Key challenges include:
- Missed early warning signs of pipe rupture
- Rising costs due to property damage claims (fincas)
- Manual prioritization and dispatching
- Lack of structured guidance for field crews
The Solution: Intelligent Leak Prediction & Field Optimization by DinoCloud on AWS
DinoCloud’s solution uses advanced AI and machine learning to anticipate pipe ruptures and optimize operational response.

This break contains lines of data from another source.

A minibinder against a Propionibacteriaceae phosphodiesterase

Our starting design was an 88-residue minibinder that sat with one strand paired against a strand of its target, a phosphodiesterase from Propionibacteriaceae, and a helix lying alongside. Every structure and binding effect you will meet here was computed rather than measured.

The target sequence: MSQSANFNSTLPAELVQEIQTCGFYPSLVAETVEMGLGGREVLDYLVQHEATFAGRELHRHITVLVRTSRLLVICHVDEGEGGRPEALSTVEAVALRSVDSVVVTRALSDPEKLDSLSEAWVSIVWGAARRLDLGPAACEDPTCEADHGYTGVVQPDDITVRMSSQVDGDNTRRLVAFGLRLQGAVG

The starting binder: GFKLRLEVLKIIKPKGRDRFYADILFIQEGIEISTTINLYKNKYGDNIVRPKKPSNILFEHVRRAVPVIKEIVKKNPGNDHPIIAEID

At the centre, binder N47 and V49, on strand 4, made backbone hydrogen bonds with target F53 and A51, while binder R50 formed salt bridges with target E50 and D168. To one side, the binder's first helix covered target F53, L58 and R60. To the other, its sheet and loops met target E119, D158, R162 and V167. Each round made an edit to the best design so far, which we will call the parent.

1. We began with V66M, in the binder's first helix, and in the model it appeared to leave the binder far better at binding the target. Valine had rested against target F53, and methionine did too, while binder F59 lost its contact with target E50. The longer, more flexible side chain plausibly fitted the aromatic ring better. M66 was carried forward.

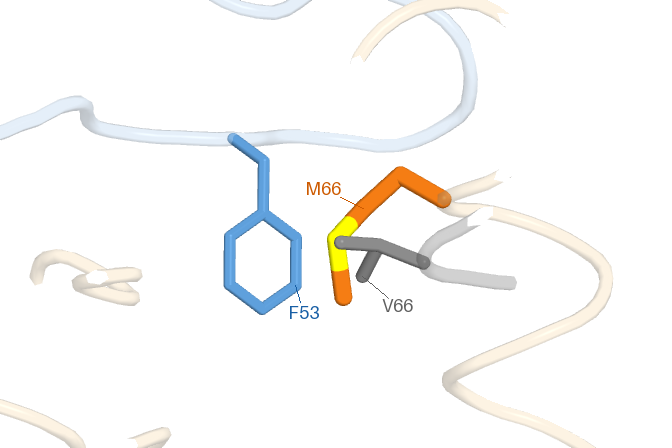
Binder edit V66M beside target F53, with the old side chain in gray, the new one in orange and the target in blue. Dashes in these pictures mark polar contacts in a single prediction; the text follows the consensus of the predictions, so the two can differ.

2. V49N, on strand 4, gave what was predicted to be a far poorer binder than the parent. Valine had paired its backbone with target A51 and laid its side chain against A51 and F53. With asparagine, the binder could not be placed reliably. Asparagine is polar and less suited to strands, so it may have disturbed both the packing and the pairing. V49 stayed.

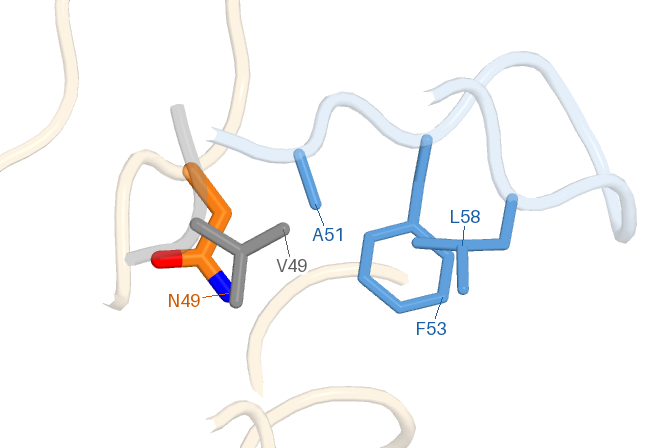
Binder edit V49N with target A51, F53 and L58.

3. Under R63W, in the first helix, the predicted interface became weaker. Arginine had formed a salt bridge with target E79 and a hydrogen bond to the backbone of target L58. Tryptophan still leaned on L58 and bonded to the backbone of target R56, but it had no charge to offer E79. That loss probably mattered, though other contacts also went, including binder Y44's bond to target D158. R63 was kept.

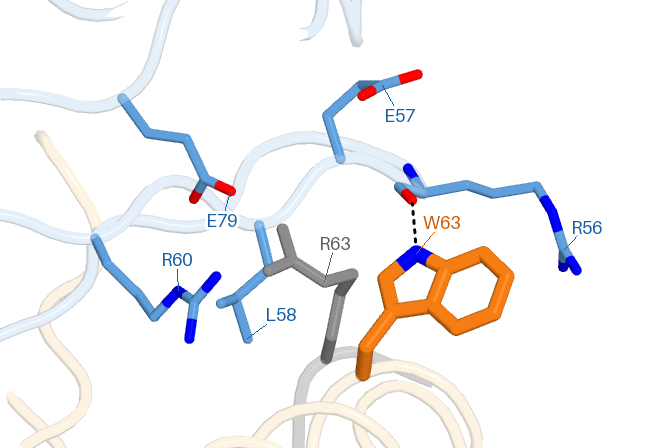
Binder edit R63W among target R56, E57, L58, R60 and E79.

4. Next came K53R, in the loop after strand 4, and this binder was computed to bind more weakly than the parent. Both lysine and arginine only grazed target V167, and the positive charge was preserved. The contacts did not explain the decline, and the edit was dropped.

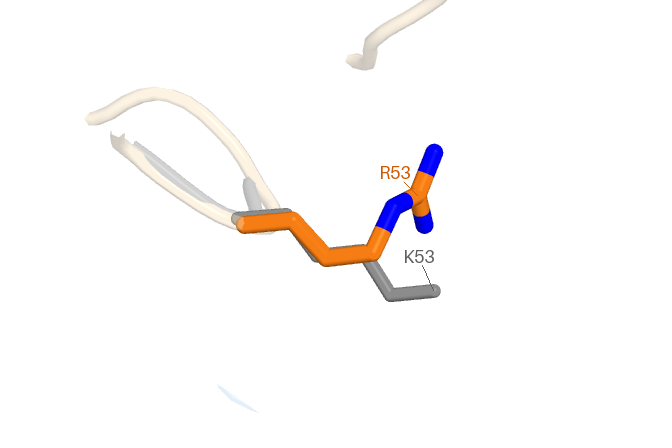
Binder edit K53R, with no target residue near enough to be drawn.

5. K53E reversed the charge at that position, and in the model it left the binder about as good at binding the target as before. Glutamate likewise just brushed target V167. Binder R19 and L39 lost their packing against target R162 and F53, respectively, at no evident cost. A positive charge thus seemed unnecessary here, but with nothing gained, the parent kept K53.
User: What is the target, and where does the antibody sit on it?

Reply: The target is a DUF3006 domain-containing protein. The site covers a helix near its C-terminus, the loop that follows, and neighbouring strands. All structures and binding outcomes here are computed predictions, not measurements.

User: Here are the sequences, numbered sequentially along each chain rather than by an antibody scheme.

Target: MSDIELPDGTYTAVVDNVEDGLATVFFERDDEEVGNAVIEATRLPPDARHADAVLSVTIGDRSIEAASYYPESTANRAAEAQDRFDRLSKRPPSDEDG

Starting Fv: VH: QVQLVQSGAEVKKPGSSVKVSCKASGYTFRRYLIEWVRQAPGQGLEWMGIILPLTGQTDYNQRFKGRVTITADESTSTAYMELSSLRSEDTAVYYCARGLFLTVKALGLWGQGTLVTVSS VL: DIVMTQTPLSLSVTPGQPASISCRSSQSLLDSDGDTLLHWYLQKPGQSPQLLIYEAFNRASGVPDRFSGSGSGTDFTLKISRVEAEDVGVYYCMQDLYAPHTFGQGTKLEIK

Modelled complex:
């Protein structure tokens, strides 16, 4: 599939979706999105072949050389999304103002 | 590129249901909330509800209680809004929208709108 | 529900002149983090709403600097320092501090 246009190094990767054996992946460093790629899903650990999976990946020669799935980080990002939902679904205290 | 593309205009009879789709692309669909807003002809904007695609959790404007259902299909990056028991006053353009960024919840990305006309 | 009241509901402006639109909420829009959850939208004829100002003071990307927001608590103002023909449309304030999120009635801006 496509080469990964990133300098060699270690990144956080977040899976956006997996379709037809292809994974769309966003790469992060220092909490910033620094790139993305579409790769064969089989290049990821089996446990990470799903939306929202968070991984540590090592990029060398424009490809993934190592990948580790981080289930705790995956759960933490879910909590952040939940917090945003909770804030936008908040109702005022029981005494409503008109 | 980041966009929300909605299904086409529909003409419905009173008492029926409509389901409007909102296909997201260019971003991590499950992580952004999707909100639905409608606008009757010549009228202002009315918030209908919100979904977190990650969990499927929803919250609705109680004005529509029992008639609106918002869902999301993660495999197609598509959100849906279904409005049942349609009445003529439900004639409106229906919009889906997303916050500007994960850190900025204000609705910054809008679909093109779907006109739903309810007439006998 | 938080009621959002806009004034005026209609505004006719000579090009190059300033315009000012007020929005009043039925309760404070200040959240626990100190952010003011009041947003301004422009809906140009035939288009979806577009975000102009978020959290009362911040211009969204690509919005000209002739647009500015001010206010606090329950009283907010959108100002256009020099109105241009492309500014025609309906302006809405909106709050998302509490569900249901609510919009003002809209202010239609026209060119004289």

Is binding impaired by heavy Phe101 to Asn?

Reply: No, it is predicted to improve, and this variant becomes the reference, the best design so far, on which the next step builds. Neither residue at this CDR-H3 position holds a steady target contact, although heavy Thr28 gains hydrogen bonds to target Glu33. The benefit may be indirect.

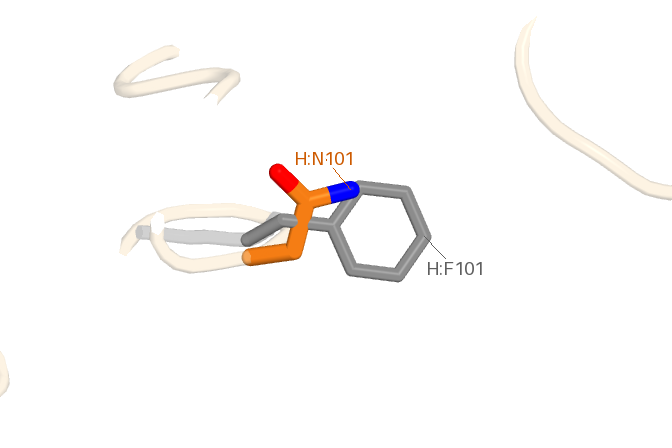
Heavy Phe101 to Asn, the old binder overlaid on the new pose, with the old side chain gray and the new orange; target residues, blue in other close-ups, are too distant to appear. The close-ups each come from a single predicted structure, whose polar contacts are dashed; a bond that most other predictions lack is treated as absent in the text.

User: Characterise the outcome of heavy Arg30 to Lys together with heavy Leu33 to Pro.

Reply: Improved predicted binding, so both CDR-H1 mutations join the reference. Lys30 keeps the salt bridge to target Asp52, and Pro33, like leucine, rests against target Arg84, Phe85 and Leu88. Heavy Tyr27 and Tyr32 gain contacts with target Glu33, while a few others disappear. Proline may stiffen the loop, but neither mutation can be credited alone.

Built on Amazon Web Services (AWS), the system combines predictive analytics, proactive alerting, and real-time field feedback to deliver a closed-loop leak management workflow.
AI-Powered Capabilities
🔮 Predictive Model for Pipe Failures
At the core is a machine learning model (XGBoost) trained on infrastructure, environmental, and historical leak data. It identifies pipes at high risk of rupture and automatically generates a prioritized list of potential leaks based on criticality.
📊 Proactive Alerting & Claim Prioritization
The AI system issues alerts to operations teams, focusing attention on the most urgent issues. This allows preventive interventions that reduce property damage and shorten response times.
👷 Field Crew Optimization & Guidance
The system recommends where to send crews based on model outputs. Once in the field, crews use a digital checklist of AI-generated steps tailored to each case, helping them detect invisible leaks and standardize resolution efforts.
🔁 Feedback Loop for Continuous Improvement
After inspections, crews report outcomes (e.g., “leak confirmed” or “false positive”). This feedback feeds into the model’s learning cycle, improving future prediction accuracy and refining prioritization logic.
📈 Centralized Data Dashboard
All system data flows into a visual control panel that consolidates performance metrics, prediction accuracy, and team response effectiveness—empowering strategic, data-driven decision-making.
System Workflow at a Glance
- ✅ Model predicts pipe leaks
- 📋 Generates a prioritized list of high-risk cases
- 🛠 Dispatches a crew to inspect the critical location
- 🔍 Crew confirms or refutes the prediction on-site
- 📊 Outcome is logged and fed back into the system for ongoing improvement
This closed-loop system enables a shift from reactive repairs to strategic infrastructure care.
Built on AWS
The solution is built on scalable, secure AWS services:
- Amazon SageMaker for training and inference
- Amazon Lambda and Step Functions for orchestrating workflows
- Amazon S3 and DynamoDB for storing predictions and outcomes
- Amazon CloudWatch for system monitoring
- Fully compatible with future integrations such as GIS systems or mobile field apps
Business Impact
Water utilities benefit from:
📍 Clear visibility into performance via intuitive dashboards
💸 Reduced claims and repair costs
⏱ Faster, more targeted interventions
🧠 Smarter resource use and reduced downtime
📉 Lower operational risk through proactive detection
Conclusion
DinoCloud’s AI-powered solution for leak detection and field coordination empowers water utilities to transition from firefighting to foresight. With machine learning at its core, and built on trusted AWS infrastructure, this solution enhances both operational efficiency and infrastructure resilience—ultimately protecting assets, communities, and budgets.